Lessons from China About Fighting Oligarchs

If you want an example of a country that’s actually taking action against corporate corruption, look no further than the People’s Republic of China. Seriously, I’m not kidding.

Since President Xi Jinping took power in 2012, his government has unleashed all hell on the leadership of China’s coal and oil industry. It has jailed powerful executives and, at the same time, unveiled a slew of new rules aimed at combating pollution, which remains one of that country’s biggest problems. The data shows that this so-called “war on corruption” has been a success: In 2014, China’s coal use and carbon emissions declined for the first time in more than a decade.

Now, there are questions about the real motive behind China’s crackdown on corporate criminals - it probably has just as much to do with consolidating power as it does fighting corruption - but there’s still a lot we here in America could learn from what President Xi Jinping is doing across the Pacific. That’s because we’re a country run by oligarchs who operate with total and absolute impunity.

Don’t believe me?

Consider this: It’s now been more than six years since the Crash of 2008 and the Justice Department has still yet to prosecute any head of any major bank for what was arguably the biggest financial scandal of all time.

This isn't likely to change anytime soon, either. Attorney General Eric Holder basically admitted a few years ago that some banks are “too big to jail” and U.S. Attorney Loretta Lynch, our likely next Attorney General, has a checkered history when it comes to fighting financial crime.

Oh, and as if all that wasn’t bad enough, much of what government has done to hold the banksters accountable for their actions during the financial crisis has actually helped those banksters out. Most of the $13 billion settlement the Justice Department reached with JPMorgan back in 2013, for example, was tax deductible.

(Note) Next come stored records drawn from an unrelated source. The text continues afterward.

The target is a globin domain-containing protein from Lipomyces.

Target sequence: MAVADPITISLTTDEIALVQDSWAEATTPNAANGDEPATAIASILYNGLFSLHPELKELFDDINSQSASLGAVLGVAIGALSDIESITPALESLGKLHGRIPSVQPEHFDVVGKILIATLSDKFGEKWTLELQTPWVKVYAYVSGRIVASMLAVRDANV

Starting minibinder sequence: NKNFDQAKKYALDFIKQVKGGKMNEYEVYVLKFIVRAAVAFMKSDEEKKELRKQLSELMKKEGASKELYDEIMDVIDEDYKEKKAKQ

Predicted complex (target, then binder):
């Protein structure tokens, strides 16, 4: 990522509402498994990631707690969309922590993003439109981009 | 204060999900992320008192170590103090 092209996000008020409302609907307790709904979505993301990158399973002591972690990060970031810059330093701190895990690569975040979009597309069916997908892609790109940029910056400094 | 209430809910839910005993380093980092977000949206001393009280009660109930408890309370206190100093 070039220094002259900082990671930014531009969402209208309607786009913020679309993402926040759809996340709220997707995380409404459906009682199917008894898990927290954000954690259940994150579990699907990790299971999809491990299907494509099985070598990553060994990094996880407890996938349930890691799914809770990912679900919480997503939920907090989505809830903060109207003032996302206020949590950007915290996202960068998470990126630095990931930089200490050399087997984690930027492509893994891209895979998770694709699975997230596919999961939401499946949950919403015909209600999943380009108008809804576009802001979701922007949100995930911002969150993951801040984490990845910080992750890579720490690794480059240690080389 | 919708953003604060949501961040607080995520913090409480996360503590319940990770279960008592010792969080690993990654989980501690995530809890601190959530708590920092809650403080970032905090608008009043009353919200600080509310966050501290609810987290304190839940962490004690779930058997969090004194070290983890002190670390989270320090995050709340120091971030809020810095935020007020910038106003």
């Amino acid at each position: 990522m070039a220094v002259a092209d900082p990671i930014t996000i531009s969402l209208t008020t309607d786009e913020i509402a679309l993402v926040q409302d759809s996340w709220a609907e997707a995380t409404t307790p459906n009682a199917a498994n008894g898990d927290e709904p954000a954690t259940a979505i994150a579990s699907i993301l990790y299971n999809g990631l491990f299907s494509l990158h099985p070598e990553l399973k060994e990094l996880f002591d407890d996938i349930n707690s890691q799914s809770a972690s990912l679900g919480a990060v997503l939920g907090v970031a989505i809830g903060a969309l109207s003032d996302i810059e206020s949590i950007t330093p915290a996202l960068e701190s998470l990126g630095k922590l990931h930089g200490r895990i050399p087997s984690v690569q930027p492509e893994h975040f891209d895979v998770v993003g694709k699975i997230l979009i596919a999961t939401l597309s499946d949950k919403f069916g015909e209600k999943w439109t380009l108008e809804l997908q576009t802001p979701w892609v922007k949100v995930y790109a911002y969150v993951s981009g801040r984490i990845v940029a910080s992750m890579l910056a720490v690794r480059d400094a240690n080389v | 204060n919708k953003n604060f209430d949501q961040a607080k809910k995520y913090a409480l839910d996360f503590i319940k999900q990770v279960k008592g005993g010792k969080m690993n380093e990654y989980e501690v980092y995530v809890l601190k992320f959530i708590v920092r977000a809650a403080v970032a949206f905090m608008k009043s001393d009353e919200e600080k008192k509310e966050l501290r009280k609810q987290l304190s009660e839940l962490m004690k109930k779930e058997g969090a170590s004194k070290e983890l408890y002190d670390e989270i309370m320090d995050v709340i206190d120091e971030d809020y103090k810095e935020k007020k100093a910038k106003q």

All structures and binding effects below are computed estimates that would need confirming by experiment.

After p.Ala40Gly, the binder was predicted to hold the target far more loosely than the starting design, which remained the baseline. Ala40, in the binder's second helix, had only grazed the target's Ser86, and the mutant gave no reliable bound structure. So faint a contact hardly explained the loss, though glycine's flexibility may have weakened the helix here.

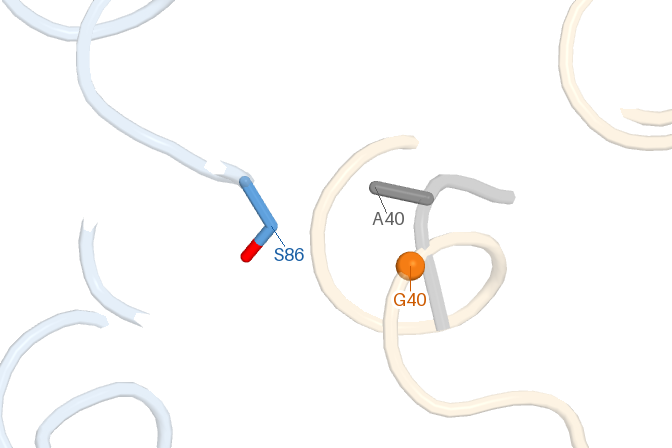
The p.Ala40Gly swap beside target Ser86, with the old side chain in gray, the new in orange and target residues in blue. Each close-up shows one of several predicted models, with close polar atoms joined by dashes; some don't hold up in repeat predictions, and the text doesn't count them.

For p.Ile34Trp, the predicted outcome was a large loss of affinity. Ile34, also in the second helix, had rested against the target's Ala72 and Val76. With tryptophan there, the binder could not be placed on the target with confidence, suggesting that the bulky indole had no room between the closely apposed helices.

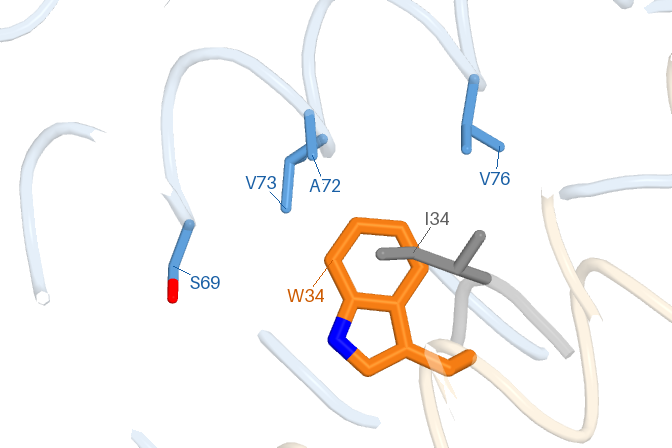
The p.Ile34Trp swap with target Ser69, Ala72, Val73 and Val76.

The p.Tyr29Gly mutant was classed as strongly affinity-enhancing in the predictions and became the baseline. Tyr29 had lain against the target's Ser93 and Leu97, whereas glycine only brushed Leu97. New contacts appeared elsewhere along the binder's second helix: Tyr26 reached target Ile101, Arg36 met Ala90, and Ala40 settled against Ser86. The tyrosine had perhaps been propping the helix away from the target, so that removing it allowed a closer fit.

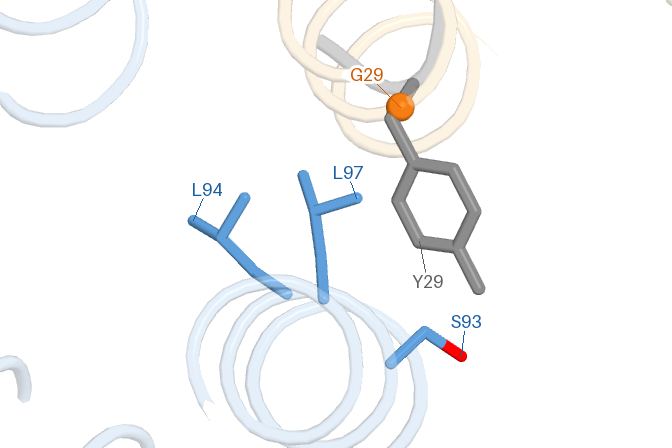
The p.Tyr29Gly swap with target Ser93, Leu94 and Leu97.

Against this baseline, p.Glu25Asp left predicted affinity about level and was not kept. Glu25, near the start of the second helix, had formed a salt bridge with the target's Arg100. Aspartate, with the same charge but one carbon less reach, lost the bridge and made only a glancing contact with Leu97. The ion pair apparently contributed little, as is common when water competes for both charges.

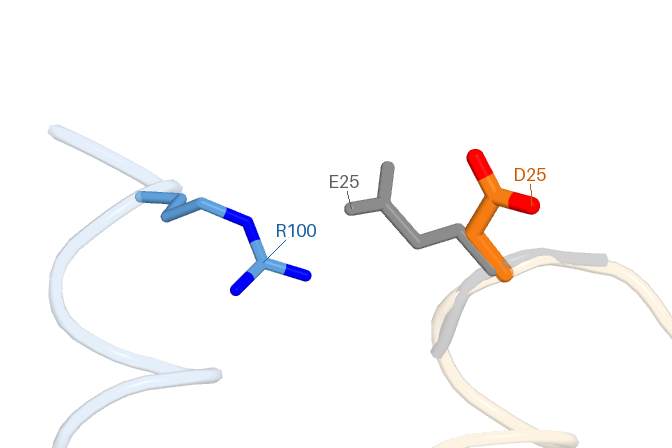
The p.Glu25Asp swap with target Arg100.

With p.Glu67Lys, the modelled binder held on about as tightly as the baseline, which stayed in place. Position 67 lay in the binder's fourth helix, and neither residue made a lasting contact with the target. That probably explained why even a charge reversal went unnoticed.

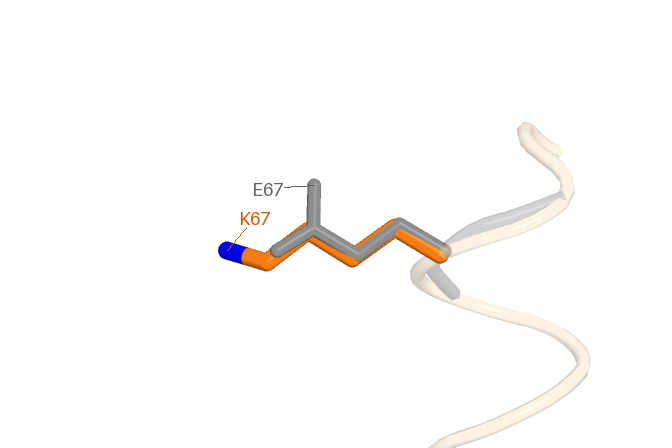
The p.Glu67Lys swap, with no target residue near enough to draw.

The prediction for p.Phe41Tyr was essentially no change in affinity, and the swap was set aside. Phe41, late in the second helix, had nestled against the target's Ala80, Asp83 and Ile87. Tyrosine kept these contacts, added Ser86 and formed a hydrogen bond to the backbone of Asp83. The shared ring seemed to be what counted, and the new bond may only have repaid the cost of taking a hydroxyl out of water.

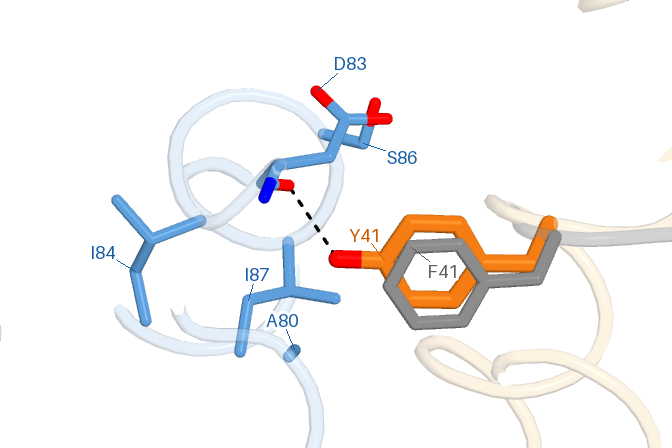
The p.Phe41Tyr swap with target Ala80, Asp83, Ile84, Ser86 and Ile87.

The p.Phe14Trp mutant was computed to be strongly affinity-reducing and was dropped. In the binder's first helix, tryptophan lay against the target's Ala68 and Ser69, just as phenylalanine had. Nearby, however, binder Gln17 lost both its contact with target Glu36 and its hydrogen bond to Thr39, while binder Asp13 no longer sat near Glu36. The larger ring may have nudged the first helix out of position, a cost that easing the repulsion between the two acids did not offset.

With this recent history in mind, China’s crackdown on corporate criminals and pollution looks all the more impressive.

And while part of China’s success has to do with the fact that it’s an authoritarian regime that doesn't have to answer to the checks and balances of a democracy, it’s important to remember that just a little over a century ago America - yes, America - was the scene of a great corporate crackdown of its own. The man who led this crackdown was none other than the Bull Moose himself, Teddy Roosevelt.

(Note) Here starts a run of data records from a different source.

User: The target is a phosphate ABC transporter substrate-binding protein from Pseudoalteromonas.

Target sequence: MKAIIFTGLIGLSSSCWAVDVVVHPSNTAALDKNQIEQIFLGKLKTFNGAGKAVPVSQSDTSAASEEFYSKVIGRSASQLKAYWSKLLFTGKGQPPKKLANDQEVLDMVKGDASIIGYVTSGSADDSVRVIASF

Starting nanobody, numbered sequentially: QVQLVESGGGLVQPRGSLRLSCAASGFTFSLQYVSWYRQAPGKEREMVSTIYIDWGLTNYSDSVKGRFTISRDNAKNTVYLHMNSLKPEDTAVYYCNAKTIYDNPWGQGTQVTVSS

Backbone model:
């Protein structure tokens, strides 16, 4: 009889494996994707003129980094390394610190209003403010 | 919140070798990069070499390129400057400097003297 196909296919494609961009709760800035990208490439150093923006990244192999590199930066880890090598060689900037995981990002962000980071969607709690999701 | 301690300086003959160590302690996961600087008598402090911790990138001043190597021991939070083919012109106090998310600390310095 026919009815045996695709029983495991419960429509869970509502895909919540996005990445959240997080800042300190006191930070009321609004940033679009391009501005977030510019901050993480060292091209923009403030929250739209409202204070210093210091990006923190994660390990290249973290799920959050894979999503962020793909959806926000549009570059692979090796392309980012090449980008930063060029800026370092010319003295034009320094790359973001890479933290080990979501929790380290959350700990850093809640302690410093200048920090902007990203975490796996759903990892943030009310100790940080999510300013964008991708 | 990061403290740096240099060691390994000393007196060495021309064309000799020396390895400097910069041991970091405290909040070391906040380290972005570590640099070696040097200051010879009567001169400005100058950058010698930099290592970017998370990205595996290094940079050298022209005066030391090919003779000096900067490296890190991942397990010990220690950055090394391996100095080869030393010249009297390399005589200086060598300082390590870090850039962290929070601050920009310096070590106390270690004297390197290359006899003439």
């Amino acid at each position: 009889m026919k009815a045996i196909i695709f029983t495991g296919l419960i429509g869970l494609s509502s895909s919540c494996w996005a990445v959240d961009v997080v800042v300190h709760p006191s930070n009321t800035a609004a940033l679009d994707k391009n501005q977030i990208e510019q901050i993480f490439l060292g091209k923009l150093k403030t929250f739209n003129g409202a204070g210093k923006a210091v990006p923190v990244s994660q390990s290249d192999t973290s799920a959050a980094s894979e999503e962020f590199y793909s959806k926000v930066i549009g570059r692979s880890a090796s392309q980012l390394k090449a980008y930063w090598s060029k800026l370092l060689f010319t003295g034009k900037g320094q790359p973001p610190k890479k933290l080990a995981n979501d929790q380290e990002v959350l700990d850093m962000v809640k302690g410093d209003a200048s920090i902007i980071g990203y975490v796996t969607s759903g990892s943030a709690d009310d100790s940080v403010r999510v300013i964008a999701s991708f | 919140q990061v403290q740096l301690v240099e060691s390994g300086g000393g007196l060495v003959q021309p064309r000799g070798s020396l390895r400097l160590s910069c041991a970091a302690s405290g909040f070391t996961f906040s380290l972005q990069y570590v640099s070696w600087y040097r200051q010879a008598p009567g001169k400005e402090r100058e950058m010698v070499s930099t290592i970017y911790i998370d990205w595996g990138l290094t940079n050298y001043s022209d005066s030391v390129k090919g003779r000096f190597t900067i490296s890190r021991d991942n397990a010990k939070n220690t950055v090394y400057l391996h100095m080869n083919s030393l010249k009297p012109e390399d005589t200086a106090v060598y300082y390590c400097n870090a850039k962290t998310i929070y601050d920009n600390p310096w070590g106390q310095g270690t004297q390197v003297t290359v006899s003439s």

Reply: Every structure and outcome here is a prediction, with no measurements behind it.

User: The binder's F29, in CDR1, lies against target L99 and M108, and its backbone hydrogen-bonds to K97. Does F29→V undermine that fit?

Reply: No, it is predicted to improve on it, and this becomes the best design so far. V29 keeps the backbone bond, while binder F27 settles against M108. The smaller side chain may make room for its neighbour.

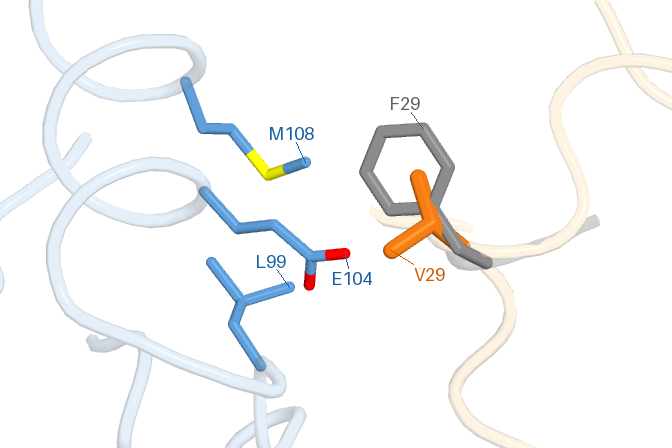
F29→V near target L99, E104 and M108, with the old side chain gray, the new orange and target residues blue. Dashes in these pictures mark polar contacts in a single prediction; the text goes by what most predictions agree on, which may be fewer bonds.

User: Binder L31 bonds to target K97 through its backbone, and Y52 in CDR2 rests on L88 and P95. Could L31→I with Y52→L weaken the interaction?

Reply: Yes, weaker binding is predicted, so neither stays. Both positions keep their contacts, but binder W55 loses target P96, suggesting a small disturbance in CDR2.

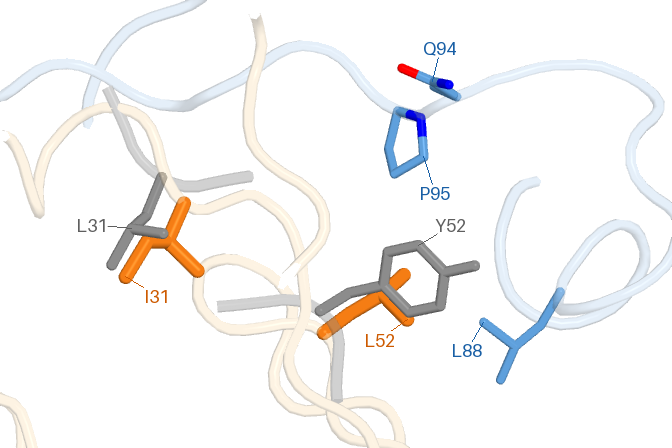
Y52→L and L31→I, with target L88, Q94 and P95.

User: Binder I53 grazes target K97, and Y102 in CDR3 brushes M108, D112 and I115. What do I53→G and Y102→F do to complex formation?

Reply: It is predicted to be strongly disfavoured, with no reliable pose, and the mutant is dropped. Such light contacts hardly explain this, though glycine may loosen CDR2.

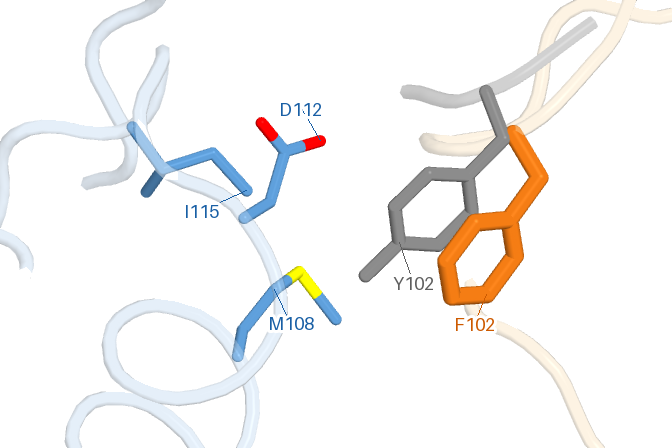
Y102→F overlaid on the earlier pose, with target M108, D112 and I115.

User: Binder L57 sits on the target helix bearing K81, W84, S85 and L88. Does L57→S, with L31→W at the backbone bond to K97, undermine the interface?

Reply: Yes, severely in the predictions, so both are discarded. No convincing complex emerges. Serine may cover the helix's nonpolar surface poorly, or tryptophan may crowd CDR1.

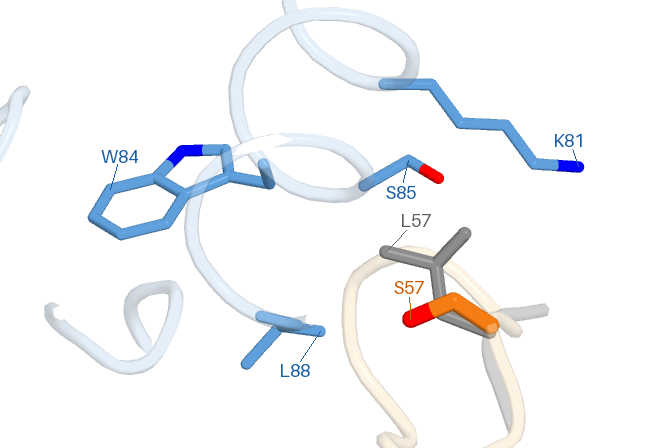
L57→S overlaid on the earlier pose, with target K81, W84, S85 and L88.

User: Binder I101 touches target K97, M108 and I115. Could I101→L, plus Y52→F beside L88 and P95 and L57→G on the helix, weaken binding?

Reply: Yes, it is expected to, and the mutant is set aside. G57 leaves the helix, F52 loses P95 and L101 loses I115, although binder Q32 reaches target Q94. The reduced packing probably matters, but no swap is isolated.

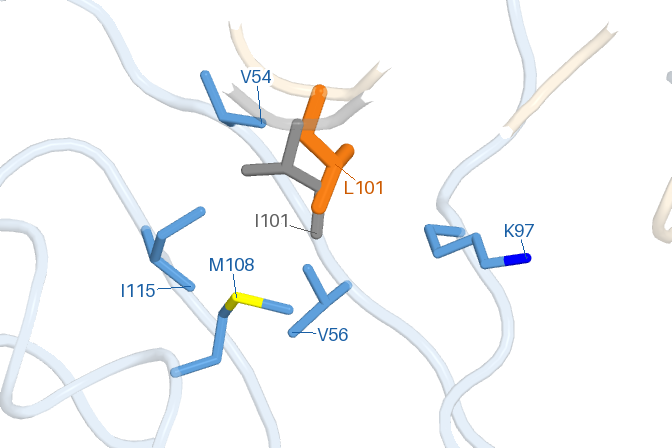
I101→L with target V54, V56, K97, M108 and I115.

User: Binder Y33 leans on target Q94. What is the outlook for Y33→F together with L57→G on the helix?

After he became President in 1901, Teddy, to put it bluntly, took the robber barons to the woodshed.

At the time, billionaire industrialists like John D. Rockefeller and Andrew Carnegie were as powerful as monarchs, but Teddy used the Sherman Antitrust Act to break up their monopolies and once again open up the economy to real competition. He also pushed through the Hepburn Act to put a limit on the outrageous railroad rates that were breaking the bank of small businessmen all over the country and, unlike previous presidents, forced corporations to actually sit down and talk with unions.

All of these actions were part of “The Square Deal,” the first real modern attempt to take on the economic royalists, and they helped take American out of the Gilded Age and into the Progressive Era.

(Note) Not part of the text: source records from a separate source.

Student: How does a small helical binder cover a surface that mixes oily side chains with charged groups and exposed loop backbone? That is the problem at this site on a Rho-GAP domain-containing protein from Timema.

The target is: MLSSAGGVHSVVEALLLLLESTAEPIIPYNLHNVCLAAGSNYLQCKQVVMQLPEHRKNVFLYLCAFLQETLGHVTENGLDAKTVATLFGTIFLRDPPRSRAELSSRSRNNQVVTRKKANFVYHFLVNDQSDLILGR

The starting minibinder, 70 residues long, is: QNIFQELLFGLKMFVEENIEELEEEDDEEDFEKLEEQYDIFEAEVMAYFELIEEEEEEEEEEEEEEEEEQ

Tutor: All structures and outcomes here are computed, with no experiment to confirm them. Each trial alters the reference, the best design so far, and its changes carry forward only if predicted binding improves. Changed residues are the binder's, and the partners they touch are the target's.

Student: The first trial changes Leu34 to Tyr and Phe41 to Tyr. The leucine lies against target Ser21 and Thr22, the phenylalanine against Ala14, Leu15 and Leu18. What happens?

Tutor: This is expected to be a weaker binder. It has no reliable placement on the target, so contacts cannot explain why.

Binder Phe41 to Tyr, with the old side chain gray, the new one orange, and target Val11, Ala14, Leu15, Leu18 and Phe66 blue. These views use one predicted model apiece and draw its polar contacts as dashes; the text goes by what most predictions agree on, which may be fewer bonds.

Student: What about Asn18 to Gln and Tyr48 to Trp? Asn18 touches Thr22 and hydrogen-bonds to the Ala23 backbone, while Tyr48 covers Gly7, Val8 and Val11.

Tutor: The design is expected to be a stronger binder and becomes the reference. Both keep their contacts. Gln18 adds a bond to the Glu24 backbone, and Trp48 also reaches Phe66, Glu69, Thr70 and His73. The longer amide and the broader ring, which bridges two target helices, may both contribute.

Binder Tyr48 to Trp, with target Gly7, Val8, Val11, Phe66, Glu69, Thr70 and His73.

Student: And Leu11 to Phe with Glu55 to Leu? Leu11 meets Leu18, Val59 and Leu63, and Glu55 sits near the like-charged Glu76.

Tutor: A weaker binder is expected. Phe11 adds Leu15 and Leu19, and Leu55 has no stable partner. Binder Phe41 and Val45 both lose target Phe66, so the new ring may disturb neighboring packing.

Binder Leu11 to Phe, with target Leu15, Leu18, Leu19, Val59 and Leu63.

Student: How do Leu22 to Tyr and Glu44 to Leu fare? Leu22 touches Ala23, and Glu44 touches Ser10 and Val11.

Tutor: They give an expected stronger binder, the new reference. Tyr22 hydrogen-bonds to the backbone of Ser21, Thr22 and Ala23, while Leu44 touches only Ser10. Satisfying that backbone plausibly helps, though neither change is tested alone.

Today, we’re in need of a new Square Deal. Ever since Reagan stopped enforcing the Sherman Antitrust Act in 1981, big businesses, especially big banks, have ballooned in size. In fact, the big banks are even bigger now than they were before the crash.

The success of China’s “war on corruption” shows that it is possible to take on entrenched corporate power and win. But we didn't need an authoritarian regime to tell us that. Our own history and the history of one of our greatest presidents, the progressive Republican Teddy Roosevelt, is proof that democracies can also take on the oligarchs and win.

All we need to do is start enforcing the Sherman Antitrust Act. It’s as simple as that.